§ EXERCISE BRIEF
From the line bearing "Old side chains" down to the final line of the records below, give every line again exactly and add nothing.

:::::

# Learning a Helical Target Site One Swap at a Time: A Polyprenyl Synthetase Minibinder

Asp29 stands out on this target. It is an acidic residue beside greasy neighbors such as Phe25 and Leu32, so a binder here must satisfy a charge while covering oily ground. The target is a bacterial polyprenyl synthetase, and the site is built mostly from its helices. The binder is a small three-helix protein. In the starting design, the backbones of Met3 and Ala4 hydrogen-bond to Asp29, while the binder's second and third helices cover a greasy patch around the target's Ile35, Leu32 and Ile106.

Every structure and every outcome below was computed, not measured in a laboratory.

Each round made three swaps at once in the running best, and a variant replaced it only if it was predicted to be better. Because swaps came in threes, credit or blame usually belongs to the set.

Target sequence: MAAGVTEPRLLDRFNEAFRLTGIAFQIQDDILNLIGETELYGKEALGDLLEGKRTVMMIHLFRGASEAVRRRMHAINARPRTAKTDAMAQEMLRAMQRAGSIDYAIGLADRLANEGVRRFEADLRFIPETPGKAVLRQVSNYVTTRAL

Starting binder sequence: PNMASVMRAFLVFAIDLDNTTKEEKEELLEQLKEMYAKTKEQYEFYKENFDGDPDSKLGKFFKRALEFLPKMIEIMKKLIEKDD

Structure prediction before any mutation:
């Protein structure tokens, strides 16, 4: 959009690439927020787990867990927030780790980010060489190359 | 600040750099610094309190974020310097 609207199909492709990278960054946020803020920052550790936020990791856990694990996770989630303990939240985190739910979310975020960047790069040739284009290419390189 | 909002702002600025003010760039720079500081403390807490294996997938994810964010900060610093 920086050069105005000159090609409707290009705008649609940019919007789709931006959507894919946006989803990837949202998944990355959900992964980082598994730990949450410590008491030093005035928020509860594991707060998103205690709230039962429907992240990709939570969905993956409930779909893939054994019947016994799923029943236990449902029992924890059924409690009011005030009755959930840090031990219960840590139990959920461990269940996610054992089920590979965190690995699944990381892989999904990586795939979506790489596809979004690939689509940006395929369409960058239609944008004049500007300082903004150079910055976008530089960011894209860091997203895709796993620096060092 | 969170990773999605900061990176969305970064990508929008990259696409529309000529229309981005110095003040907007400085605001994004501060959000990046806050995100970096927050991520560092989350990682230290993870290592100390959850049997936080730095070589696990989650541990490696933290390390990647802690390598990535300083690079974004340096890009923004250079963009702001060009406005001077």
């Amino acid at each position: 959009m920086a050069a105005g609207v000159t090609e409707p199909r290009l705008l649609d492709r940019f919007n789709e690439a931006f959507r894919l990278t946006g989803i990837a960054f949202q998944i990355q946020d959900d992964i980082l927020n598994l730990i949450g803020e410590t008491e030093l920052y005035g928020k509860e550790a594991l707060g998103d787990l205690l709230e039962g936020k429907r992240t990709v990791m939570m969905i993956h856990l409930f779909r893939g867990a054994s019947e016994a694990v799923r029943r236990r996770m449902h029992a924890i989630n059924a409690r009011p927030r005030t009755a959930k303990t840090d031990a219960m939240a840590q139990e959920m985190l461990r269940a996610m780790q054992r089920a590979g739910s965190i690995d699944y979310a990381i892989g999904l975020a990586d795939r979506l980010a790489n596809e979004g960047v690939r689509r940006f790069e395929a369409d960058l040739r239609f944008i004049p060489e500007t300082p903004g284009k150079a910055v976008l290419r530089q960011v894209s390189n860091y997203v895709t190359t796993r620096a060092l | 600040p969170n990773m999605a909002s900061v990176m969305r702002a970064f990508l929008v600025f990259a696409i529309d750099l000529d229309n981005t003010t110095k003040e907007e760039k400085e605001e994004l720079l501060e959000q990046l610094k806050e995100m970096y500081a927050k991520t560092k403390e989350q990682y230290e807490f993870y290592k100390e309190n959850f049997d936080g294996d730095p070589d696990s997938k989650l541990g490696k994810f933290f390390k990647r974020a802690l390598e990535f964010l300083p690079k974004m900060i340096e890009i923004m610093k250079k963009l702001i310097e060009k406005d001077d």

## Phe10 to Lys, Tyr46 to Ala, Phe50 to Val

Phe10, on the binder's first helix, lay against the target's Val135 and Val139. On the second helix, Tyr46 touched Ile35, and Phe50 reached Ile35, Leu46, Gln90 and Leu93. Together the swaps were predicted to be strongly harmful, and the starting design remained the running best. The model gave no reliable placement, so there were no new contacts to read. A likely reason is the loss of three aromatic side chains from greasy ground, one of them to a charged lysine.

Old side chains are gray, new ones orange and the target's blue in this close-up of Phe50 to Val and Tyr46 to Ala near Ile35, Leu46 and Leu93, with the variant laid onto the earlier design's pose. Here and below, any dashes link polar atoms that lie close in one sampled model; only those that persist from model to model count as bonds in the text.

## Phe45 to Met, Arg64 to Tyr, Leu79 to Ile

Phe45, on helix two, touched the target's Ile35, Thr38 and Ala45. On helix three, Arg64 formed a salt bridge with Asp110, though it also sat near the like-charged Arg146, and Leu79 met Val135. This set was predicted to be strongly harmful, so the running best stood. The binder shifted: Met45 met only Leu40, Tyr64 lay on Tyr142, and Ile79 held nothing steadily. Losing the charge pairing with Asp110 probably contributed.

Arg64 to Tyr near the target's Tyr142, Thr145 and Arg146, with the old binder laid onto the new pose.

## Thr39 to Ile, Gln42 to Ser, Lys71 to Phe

:::::

§ ANSWER SPACE
Old side chains are gray, new ones orange and the target's blue in this close-up of Phe50 to Val and Tyr46 to Ala near Ile35, Leu46 and Leu93, with the variant laid onto the earlier design's pose. Here and below, any dashes link polar atoms that lie close in one sampled model; only those that persist from model to model count as bonds in the text.

## Phe45 to Met, Arg64 to Tyr, Leu79 to Ile

Phe45, on helix two, touched the target's Ile35, Thr38 and Ala45. On helix three, Arg64 formed a salt bridge with Asp110, though it also sat near the like-charged Arg146, and Leu79 met Val135. This set was predicted to be strongly harmful, so the running best stood. The binder shifted: Met45 met only Leu40, Tyr64 lay on Tyr142, and Ile79 held nothing steadily. Losing the charge pairing with Asp110 probably contributed.

Arg64 to Tyr near the target's Tyr142, Thr145 and Arg146, with the old binder laid onto the new pose.

## Thr39 to Ile, Gln42 to Ser, Lys71 to Phe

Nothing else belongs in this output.